Design, setting, and methods
All samples sent from OPD and in-ward patients from all over the country between January and December 2024 were tested using CDC in-house multiplex PCR, and Altona Diagnostics (IVD, CE) assays to detect influenza A/B and SARS-CoV-2. The analysis included patient demographics and clinical symptoms. Co-infection was defined as the simultaneous detection of both viruses in the same sample, and all those were sent to the WHO reference laboratory in Australia for confirmation.
Results
Out of the 5,364 samples analyzed, 23(0.42%) were confirmed as co-infected with SARS-CoV-2 and influenza A/B. Twelve were from the OPD, three from the intensive care/emergency treatment units, and eight from wards.

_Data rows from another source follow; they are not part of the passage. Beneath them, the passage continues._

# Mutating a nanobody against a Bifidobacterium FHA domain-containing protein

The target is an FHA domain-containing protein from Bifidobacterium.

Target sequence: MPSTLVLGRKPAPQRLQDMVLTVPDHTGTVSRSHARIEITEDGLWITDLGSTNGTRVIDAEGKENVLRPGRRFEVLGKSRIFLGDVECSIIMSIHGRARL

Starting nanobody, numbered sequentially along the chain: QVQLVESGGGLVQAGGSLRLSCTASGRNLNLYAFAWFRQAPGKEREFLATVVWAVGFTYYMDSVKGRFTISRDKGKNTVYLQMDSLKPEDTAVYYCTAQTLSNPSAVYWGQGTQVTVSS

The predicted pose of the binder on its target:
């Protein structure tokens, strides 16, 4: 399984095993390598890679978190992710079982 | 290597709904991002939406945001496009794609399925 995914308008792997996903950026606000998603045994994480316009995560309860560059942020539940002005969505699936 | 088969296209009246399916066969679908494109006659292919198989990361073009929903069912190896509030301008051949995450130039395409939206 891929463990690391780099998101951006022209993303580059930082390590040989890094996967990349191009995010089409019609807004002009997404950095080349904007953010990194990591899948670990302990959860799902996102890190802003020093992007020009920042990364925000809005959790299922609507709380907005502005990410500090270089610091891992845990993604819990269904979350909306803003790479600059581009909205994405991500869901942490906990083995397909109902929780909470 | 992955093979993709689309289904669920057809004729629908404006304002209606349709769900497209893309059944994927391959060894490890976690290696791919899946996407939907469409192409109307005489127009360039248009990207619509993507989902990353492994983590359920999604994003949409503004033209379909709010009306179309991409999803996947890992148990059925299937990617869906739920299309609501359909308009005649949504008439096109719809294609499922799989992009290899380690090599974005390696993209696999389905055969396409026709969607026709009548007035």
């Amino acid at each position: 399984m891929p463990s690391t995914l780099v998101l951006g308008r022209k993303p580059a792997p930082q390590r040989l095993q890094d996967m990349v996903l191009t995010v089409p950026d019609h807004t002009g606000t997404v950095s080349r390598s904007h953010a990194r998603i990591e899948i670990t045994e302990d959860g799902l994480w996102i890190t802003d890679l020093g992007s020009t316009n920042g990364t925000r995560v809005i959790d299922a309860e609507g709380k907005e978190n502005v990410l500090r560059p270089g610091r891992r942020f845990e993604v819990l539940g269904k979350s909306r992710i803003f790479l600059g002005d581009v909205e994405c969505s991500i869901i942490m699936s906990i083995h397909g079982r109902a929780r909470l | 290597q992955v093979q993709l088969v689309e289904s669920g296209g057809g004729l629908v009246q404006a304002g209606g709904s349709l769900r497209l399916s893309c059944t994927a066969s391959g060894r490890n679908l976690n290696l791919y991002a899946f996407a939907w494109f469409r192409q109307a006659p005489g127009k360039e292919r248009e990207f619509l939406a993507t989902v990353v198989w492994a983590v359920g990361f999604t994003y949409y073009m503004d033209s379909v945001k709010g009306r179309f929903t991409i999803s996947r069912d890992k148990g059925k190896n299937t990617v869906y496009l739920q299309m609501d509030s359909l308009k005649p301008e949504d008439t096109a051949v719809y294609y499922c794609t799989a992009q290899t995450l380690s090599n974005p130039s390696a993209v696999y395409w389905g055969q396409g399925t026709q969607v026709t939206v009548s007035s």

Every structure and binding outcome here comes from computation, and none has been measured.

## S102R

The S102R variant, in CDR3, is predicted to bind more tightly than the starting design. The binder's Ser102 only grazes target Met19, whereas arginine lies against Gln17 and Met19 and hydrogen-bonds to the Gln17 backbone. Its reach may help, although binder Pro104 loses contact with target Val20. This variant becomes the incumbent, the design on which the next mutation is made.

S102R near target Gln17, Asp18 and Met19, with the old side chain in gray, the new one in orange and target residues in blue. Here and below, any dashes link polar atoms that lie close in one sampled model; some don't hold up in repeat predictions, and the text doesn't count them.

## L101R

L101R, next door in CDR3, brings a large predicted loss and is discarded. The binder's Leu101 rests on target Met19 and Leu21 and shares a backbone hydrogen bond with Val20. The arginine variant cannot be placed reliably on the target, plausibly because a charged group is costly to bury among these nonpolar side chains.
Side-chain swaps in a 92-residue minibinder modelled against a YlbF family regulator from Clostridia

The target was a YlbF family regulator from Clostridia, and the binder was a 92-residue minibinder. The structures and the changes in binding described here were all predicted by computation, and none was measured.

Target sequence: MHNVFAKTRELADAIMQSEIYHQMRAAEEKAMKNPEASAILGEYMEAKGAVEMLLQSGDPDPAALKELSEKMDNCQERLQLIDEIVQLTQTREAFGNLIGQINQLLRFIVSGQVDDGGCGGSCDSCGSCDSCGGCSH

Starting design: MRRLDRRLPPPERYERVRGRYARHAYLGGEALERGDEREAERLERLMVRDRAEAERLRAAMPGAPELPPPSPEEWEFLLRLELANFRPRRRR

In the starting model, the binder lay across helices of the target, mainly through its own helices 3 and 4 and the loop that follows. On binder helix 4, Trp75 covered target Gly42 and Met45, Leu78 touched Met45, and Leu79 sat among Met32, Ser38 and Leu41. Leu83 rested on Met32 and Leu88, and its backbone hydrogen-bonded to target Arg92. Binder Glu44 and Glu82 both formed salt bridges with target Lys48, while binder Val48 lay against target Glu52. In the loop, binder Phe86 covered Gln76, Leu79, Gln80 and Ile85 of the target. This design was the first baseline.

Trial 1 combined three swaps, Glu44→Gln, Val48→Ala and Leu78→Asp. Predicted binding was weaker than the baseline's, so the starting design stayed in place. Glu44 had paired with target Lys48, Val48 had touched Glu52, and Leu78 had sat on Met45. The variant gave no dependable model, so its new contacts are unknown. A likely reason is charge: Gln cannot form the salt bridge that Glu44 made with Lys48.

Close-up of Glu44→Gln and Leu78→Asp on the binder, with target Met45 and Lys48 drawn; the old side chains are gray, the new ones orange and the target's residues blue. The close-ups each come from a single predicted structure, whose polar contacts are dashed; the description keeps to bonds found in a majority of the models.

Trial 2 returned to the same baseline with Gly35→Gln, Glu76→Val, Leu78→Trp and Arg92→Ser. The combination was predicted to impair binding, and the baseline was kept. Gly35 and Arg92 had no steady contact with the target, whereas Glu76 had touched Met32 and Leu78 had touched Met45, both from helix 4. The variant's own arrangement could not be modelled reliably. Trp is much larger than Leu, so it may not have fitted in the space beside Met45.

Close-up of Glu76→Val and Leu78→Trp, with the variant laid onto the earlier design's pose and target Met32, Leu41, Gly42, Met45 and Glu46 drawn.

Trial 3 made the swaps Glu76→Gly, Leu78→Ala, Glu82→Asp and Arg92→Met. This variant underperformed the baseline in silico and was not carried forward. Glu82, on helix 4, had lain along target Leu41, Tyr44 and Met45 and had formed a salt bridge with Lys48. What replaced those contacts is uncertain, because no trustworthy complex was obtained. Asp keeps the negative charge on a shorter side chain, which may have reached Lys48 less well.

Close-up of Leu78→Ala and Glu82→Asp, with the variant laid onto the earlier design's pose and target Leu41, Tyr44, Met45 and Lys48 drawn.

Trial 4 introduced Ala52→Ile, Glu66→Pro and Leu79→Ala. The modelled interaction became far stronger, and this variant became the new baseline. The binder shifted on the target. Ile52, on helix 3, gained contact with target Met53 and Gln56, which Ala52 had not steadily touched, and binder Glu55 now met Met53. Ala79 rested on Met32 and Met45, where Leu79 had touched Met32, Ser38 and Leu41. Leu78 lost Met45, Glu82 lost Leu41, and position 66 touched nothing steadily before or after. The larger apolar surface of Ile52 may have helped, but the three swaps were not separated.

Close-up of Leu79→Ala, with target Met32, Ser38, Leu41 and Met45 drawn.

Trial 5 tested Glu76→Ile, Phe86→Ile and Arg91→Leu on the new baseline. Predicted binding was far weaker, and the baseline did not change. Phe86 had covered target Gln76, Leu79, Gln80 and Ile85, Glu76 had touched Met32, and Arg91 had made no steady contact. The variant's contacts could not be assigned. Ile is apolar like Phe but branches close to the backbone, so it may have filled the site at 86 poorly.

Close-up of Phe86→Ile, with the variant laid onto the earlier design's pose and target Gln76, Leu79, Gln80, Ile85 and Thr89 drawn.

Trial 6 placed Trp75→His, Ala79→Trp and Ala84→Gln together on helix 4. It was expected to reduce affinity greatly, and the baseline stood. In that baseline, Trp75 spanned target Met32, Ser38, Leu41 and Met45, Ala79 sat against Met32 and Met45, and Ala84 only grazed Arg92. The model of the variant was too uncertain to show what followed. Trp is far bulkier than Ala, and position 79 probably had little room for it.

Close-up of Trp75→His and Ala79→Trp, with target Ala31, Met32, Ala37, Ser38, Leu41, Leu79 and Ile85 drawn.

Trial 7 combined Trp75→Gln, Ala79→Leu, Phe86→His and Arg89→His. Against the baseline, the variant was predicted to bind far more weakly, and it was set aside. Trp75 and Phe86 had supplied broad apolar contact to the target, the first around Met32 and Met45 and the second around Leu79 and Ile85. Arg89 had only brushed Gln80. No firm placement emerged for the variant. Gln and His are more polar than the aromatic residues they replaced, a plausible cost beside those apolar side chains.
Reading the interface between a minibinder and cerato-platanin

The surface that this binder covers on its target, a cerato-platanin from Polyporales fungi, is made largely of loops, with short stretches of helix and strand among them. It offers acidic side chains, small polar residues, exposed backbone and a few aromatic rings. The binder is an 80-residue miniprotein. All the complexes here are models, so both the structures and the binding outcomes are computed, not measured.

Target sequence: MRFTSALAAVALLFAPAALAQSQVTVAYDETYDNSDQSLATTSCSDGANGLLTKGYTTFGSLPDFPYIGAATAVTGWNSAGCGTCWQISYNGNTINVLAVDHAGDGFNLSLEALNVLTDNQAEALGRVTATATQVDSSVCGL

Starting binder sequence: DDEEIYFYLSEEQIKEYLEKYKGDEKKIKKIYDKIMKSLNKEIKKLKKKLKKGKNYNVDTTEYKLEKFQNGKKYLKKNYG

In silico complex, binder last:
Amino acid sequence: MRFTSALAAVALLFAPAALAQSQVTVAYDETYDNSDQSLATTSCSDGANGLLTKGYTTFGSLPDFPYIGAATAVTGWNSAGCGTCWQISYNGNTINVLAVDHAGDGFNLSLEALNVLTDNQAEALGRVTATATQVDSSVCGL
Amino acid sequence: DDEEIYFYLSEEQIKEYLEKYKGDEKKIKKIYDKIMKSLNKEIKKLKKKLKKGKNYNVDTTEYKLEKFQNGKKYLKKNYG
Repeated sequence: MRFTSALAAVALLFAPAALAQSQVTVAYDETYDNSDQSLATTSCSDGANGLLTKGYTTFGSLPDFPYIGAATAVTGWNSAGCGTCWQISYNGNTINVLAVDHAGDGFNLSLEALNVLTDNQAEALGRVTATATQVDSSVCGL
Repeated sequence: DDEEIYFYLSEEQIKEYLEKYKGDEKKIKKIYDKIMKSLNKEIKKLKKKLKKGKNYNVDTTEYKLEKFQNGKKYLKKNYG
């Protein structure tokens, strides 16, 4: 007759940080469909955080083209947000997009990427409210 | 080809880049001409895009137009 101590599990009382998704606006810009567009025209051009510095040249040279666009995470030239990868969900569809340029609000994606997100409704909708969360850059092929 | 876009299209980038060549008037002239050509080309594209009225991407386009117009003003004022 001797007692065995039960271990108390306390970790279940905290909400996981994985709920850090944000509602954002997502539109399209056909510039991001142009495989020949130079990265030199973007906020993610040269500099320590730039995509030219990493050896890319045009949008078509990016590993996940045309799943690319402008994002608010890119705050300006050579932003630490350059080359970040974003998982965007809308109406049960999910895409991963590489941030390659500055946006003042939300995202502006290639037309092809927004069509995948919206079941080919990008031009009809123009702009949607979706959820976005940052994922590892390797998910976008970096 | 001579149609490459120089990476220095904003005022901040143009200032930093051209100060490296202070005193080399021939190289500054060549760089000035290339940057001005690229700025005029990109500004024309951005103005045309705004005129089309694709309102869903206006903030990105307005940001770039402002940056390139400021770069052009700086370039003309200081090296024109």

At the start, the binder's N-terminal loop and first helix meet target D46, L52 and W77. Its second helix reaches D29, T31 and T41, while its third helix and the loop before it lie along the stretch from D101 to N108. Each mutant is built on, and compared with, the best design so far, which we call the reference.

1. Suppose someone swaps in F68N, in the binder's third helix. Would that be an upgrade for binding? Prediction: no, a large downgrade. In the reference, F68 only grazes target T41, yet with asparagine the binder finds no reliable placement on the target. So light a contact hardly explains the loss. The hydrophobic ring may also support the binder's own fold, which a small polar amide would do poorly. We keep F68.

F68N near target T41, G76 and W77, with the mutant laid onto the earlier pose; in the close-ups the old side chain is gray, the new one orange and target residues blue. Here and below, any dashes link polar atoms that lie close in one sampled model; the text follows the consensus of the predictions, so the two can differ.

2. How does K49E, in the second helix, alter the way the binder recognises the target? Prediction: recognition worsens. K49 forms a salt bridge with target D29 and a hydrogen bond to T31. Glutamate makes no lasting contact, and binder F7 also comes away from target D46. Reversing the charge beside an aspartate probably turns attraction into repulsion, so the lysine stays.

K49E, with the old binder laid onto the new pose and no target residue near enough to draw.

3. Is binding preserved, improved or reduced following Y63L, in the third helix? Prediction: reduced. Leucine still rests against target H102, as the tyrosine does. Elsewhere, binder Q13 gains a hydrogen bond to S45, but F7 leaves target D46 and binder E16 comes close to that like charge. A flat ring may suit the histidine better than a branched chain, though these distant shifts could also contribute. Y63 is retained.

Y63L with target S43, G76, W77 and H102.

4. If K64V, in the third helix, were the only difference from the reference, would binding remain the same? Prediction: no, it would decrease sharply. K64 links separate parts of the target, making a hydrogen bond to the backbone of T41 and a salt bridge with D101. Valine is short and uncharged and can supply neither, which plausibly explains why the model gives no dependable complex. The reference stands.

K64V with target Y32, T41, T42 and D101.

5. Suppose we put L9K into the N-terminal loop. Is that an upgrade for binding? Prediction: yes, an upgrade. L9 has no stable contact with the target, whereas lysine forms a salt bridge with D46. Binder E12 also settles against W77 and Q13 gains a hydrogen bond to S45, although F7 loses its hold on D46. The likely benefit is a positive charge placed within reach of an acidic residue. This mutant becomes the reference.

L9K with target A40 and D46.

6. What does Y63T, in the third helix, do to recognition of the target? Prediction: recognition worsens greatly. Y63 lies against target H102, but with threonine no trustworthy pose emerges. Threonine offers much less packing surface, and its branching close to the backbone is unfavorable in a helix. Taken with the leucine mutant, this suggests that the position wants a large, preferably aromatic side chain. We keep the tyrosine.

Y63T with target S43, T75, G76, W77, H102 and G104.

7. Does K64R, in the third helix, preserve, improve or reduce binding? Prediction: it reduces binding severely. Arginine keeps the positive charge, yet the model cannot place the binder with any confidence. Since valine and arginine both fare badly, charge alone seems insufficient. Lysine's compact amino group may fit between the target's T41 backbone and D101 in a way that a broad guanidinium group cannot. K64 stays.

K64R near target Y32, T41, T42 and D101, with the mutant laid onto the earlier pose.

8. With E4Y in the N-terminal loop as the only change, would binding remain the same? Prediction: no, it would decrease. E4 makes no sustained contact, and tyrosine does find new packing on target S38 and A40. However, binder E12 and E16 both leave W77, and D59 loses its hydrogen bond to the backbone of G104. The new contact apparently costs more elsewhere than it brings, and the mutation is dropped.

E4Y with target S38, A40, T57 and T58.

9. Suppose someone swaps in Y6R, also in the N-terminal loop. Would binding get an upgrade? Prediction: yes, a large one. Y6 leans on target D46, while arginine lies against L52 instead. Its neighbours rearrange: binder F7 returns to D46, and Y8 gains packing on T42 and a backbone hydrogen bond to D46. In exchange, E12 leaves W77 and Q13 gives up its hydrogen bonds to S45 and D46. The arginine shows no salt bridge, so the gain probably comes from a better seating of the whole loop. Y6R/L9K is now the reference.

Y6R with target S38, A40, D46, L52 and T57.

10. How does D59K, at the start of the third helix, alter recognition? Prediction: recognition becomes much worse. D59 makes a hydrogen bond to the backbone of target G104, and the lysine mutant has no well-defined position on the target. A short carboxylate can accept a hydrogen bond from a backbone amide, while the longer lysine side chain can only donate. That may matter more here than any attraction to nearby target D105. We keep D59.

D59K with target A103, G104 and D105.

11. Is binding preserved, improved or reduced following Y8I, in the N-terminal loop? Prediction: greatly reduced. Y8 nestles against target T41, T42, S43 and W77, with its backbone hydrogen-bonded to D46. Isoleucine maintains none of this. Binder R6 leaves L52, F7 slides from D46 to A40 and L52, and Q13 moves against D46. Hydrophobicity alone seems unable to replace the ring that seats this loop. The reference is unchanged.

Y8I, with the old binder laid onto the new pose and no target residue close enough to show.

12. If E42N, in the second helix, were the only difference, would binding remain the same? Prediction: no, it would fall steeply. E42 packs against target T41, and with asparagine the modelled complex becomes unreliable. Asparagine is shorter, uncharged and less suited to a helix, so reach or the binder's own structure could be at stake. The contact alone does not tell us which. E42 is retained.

This co-infected group consisted of 15 females and eight males, with ages ranging from 1 to 81 years (mean age: 32.5 years). The age groups were 1-12 years (5), 13-45 years (7), 46-65 years (6), and over 66 years (5). Most co-infected patients presented with fever 65% (15), cough 69% (16), sore throat 39% (9), shortness of breath 17% (4). The request forms did not mention the co-morbid factors of the co-infected patients. Twenty patients were co-infected with influenza A and SARS-CoV-2, and three with influenza B and SARS-CoV-2. The influenza A subtypes were H1 (13), H3 (4), and not typed (3). All influenza B cases (3) were of Victoria lineage.
Conclusion
The study highlights a very low prevalence of co-infection among this cohort. Continued routine testing for both viruses raises questions in a low-resource setting due to the significant costs involved.